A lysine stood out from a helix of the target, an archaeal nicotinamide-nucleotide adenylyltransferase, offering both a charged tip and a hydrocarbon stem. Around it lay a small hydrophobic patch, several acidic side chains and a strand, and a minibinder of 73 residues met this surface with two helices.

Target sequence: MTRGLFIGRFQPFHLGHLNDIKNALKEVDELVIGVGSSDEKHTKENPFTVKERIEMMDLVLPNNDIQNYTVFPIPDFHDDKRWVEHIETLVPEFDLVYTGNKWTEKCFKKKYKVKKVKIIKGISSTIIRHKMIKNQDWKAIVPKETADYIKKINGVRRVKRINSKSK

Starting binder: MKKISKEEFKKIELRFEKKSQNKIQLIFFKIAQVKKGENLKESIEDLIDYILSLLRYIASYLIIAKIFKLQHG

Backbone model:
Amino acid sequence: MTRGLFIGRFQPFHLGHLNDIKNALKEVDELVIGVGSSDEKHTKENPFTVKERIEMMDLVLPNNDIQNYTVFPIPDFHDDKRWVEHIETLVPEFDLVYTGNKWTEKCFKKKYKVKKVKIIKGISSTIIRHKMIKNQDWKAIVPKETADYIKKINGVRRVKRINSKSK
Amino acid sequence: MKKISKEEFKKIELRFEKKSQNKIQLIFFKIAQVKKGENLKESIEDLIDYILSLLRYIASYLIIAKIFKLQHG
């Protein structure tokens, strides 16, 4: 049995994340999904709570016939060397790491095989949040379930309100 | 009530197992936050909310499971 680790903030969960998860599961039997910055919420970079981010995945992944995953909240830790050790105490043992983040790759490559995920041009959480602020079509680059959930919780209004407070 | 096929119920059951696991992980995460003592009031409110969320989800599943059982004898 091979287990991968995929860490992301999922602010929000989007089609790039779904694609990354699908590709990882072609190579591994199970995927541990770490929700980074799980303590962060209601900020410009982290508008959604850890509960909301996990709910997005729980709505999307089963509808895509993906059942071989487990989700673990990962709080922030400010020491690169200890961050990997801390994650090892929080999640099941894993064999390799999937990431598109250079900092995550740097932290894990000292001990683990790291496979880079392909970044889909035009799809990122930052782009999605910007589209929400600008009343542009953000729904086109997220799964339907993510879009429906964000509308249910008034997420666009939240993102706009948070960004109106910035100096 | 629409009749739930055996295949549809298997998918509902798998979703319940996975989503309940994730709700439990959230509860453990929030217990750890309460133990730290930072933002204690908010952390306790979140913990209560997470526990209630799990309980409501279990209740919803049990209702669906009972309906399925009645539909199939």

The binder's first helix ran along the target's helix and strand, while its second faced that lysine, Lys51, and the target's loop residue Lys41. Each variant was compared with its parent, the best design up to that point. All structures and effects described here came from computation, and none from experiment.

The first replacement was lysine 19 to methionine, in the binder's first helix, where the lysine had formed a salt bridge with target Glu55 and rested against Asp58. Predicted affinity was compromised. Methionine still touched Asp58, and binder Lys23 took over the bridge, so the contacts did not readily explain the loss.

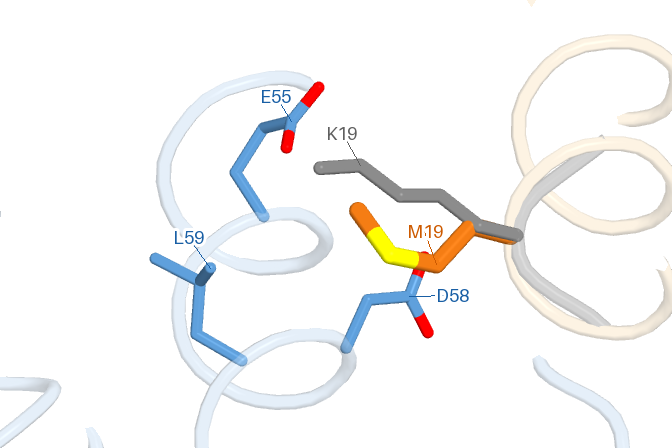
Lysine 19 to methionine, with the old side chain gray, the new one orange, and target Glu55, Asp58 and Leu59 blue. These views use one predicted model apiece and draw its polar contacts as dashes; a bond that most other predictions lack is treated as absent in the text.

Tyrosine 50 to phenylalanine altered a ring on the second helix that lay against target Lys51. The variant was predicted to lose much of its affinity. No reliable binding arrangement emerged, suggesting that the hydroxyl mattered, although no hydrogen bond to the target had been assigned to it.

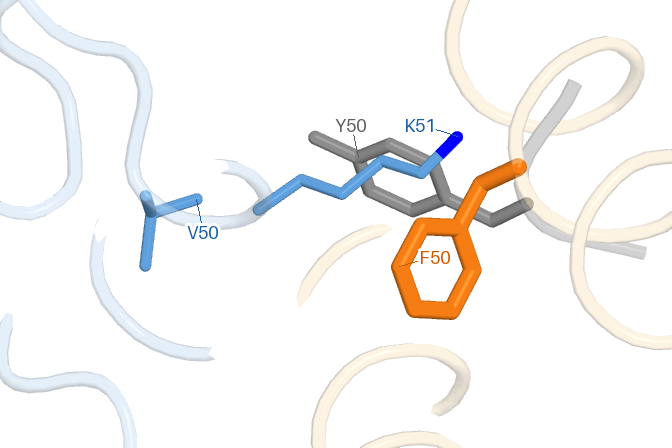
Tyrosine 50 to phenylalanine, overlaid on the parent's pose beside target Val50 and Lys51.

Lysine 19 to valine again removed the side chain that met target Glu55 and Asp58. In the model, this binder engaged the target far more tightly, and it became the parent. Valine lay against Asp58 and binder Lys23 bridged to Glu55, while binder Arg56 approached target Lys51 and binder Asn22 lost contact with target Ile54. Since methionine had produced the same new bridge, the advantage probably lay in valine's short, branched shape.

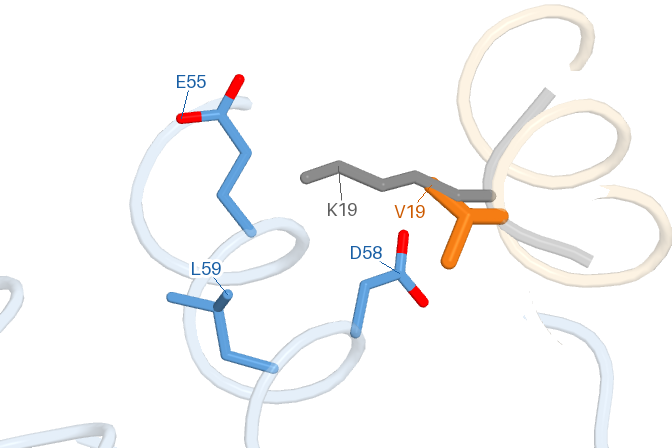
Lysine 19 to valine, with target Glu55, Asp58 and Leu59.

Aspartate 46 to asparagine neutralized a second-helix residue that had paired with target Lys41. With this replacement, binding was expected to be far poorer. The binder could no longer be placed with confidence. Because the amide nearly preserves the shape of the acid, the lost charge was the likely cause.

# # # # #

| WHAT IS EXPECTED |
All lines from the one containing "Lysine 19 to methionine, with" to the last line of the data above, both included, should be printed exactly, and the pictures should not appear.

| TASK RESPONSE |
Lysine 19 to methionine, with the old side chain gray, the new one orange, and target Glu55, Asp58 and Leu59 blue. These views use one predicted model apiece and draw its polar contacts as dashes; a bond that most other predictions lack is treated as absent in the text.

Tyrosine 50 to phenylalanine altered a ring on the second helix that lay against target Lys51. The variant was predicted to lose much of its affinity. No reliable binding arrangement emerged, suggesting that the hydroxyl mattered, although no hydrogen bond to the target had been assigned to it.

Tyrosine 50 to phenylalanine, overlaid on the parent's pose beside target Val50 and Lys51.

Lysine 19 to valine again removed the side chain that met target Glu55 and Asp58. In the model, this binder engaged the target far more tightly, and it became the parent. Valine lay against Asp58 and binder Lys23 bridged to Glu55, while binder Arg56 approached target Lys51 and binder Asn22 lost contact with target Ile54. Since methionine had produced the same new bridge, the advantage probably lay in valine's short, branched shape.

Lysine 19 to valine, with target Glu55, Asp58 and Leu59.

Aspartate 46 to asparagine neutralized a second-helix residue that had paired with target Lys41. With this replacement, binding was expected to be far poorer. The binder could no longer be placed with confidence. Because the amide nearly preserves the shape of the acid, the lost charge was the likely cause.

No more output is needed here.